Work order :: Taking the data below, please print only the lines from the line holding "Trial 2. Does" to the line holding "Trial 3. Is", inclusive, with pictures omitted.

Data for analysis ::
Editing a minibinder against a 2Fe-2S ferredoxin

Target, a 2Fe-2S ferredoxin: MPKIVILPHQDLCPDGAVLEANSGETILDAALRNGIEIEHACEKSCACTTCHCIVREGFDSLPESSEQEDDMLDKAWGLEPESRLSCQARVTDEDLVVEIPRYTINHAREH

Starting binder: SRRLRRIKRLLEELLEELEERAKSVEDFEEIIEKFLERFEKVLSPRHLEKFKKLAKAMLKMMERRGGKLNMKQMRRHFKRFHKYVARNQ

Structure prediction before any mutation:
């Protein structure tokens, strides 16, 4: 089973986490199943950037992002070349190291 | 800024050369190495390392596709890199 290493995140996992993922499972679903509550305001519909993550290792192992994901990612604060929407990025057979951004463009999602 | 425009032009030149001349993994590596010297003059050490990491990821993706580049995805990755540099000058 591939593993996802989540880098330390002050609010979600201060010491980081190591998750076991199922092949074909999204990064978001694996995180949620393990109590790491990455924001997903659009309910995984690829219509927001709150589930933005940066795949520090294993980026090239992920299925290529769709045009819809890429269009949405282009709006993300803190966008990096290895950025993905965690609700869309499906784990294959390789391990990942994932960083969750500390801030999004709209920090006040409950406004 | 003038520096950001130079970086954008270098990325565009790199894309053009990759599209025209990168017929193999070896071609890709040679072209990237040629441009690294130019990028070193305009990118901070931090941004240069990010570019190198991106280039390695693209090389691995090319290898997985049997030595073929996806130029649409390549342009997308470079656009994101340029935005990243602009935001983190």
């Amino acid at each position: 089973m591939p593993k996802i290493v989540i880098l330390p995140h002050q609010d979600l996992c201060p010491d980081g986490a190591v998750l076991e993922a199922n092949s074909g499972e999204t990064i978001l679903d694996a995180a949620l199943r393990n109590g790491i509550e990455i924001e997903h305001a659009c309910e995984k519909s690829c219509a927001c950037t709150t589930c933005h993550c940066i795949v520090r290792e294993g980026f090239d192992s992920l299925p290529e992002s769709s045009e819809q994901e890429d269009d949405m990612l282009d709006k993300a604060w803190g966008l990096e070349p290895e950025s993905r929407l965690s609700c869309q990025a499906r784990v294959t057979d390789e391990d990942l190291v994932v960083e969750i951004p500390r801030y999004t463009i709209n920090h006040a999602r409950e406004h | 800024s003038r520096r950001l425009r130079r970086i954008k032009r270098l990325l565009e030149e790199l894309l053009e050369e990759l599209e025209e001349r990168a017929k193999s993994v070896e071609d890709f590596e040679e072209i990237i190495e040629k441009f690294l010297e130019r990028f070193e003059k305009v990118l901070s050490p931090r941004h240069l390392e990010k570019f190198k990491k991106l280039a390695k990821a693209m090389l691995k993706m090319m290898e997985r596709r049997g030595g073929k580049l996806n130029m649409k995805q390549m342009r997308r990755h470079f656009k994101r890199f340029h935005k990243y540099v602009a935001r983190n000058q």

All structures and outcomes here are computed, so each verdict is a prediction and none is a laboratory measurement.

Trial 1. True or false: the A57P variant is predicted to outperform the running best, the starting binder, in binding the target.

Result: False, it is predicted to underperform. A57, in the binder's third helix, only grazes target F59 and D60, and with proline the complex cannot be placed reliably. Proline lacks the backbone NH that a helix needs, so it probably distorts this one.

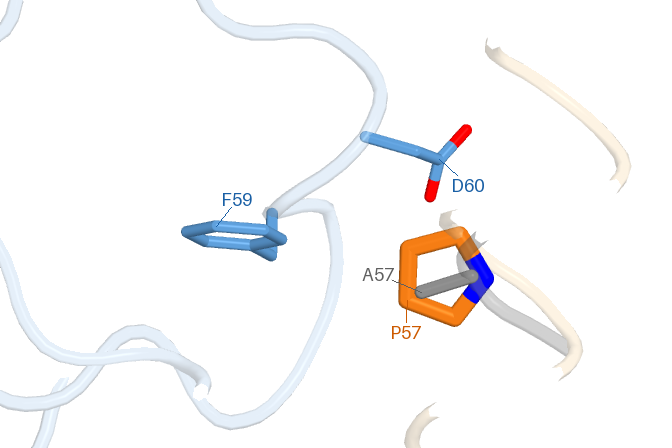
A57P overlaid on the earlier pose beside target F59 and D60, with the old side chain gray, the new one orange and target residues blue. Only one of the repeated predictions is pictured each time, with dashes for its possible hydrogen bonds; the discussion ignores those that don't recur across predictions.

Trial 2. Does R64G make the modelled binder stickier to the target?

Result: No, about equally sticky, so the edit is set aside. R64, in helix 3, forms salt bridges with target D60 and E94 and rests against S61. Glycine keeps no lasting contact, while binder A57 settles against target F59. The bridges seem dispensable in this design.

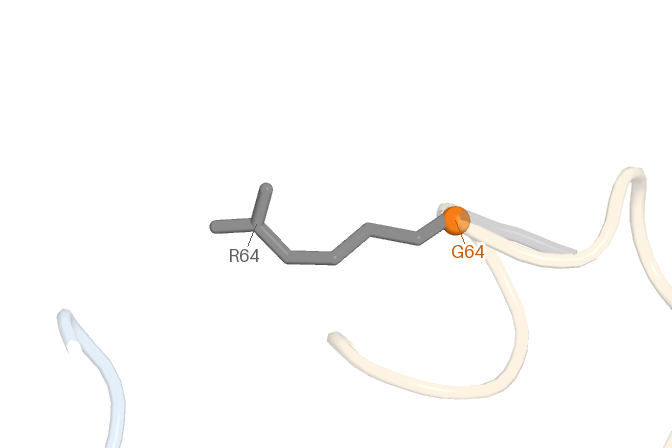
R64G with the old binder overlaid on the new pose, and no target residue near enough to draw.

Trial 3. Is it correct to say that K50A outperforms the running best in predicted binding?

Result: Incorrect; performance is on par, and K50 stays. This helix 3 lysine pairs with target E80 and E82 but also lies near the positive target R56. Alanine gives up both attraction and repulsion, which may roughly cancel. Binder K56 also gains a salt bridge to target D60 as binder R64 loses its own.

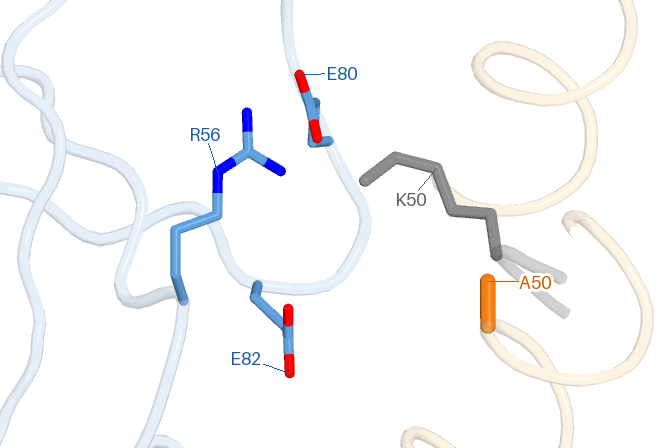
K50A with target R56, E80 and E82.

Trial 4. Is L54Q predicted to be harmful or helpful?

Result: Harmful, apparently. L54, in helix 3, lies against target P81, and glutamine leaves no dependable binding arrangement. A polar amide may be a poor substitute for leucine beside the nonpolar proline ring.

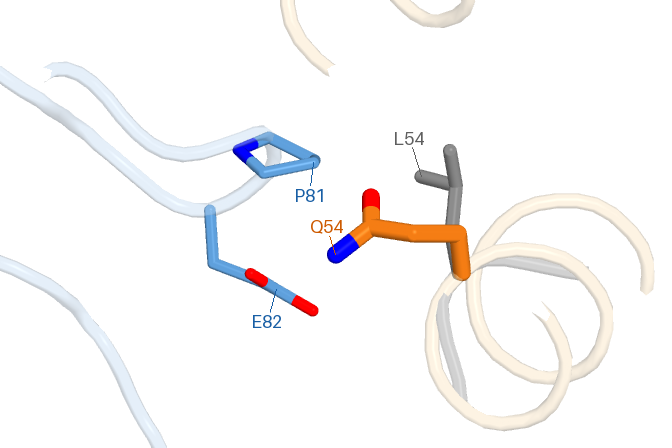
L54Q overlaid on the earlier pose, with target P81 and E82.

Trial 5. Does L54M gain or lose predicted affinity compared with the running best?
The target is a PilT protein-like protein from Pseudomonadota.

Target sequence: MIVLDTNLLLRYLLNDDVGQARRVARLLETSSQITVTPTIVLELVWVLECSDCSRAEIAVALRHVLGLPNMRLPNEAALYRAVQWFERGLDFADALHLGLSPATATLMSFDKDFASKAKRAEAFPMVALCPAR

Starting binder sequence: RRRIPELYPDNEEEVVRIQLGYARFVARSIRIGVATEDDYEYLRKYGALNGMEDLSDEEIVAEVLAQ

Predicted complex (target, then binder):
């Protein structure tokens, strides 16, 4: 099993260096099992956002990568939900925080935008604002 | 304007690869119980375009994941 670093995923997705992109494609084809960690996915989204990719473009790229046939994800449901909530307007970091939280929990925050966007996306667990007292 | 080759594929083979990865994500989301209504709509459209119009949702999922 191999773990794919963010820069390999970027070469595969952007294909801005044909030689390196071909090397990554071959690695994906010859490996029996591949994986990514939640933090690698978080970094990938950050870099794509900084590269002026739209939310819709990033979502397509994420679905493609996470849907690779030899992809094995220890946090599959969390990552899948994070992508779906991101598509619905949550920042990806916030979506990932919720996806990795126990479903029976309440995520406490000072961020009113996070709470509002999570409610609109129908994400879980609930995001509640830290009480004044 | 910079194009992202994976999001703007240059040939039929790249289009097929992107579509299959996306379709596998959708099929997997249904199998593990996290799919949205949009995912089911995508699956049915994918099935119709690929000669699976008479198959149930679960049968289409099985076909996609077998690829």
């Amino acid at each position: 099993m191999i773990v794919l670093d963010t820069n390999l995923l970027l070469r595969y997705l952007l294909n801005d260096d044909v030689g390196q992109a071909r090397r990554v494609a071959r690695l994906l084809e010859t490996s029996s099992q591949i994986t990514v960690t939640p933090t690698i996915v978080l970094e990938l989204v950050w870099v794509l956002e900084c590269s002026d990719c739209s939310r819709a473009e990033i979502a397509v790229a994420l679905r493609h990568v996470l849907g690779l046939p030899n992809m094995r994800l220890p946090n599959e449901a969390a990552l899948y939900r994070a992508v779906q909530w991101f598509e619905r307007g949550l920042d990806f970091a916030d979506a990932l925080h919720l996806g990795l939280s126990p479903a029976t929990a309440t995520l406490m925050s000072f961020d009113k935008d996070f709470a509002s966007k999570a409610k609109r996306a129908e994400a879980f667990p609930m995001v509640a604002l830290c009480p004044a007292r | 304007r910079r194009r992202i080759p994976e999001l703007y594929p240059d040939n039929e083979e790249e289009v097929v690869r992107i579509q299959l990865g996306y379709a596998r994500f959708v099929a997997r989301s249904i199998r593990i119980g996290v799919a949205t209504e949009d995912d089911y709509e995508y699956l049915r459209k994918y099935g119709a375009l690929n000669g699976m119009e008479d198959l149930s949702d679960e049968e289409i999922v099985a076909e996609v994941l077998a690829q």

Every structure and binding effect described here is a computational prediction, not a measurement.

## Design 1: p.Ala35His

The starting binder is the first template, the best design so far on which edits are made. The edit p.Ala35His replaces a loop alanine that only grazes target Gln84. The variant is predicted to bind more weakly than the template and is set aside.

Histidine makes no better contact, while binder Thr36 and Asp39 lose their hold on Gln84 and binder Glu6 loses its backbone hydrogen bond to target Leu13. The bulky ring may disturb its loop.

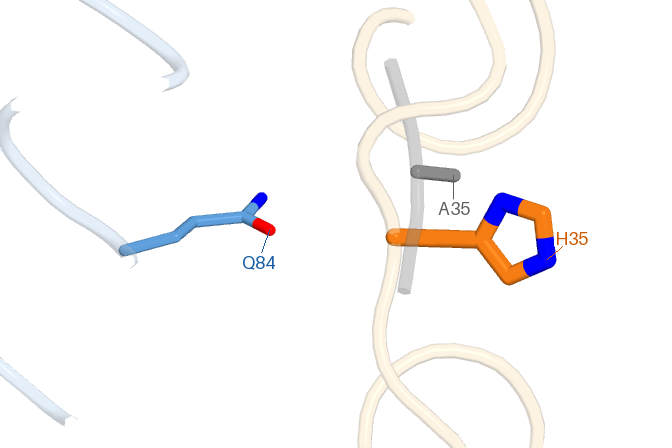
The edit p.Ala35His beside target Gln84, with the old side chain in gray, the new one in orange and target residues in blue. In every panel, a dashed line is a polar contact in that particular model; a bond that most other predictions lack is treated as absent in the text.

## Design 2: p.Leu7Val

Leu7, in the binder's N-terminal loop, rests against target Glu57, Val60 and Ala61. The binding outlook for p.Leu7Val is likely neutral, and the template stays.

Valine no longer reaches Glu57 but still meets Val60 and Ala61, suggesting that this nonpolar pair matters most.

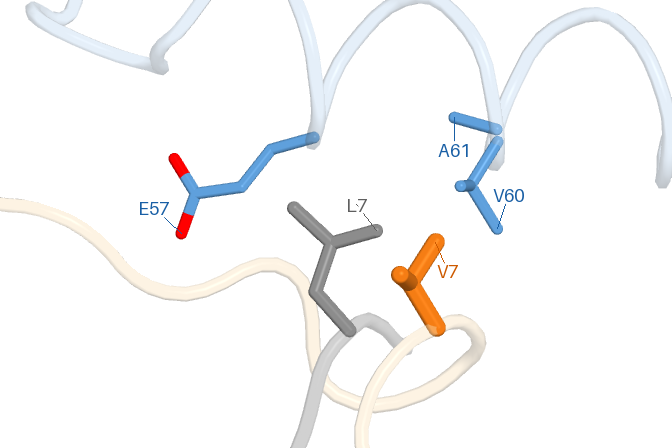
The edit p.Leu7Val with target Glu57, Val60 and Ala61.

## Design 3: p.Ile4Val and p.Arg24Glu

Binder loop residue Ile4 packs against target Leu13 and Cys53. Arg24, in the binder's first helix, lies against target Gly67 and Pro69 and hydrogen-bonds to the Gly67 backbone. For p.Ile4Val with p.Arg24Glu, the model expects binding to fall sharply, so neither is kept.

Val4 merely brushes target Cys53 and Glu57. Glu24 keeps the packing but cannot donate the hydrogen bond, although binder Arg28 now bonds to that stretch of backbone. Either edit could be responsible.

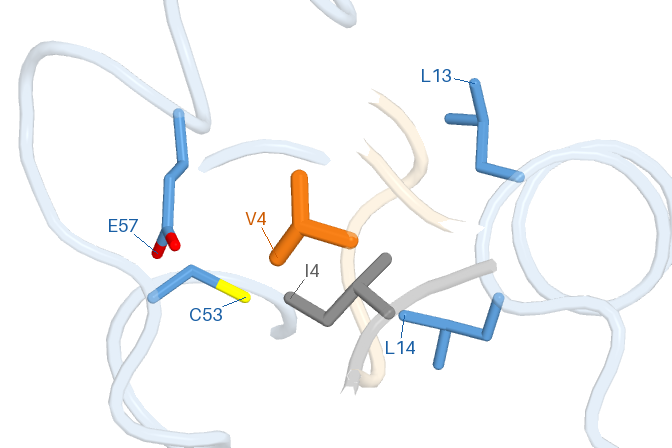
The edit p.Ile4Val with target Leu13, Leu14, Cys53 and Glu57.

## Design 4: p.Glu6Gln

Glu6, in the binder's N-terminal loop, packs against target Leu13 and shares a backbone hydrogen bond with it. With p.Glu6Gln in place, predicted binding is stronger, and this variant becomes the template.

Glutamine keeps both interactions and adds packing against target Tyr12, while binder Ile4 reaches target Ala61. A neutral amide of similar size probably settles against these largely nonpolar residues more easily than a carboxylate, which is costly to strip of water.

Task result ::
Trial 2. Does R64G make the modelled binder stickier to the target?

Result: No, about equally sticky, so the edit is set aside. R64, in helix 3, forms salt bridges with target D60 and E94 and rests against S61. Glycine keeps no lasting contact, while binder A57 settles against target F59. The bridges seem dispensable in this design.

R64G with the old binder overlaid on the new pose, and no target residue near enough to draw.

Trial 3. Is it correct to say that K50A outperforms the running best in predicted binding?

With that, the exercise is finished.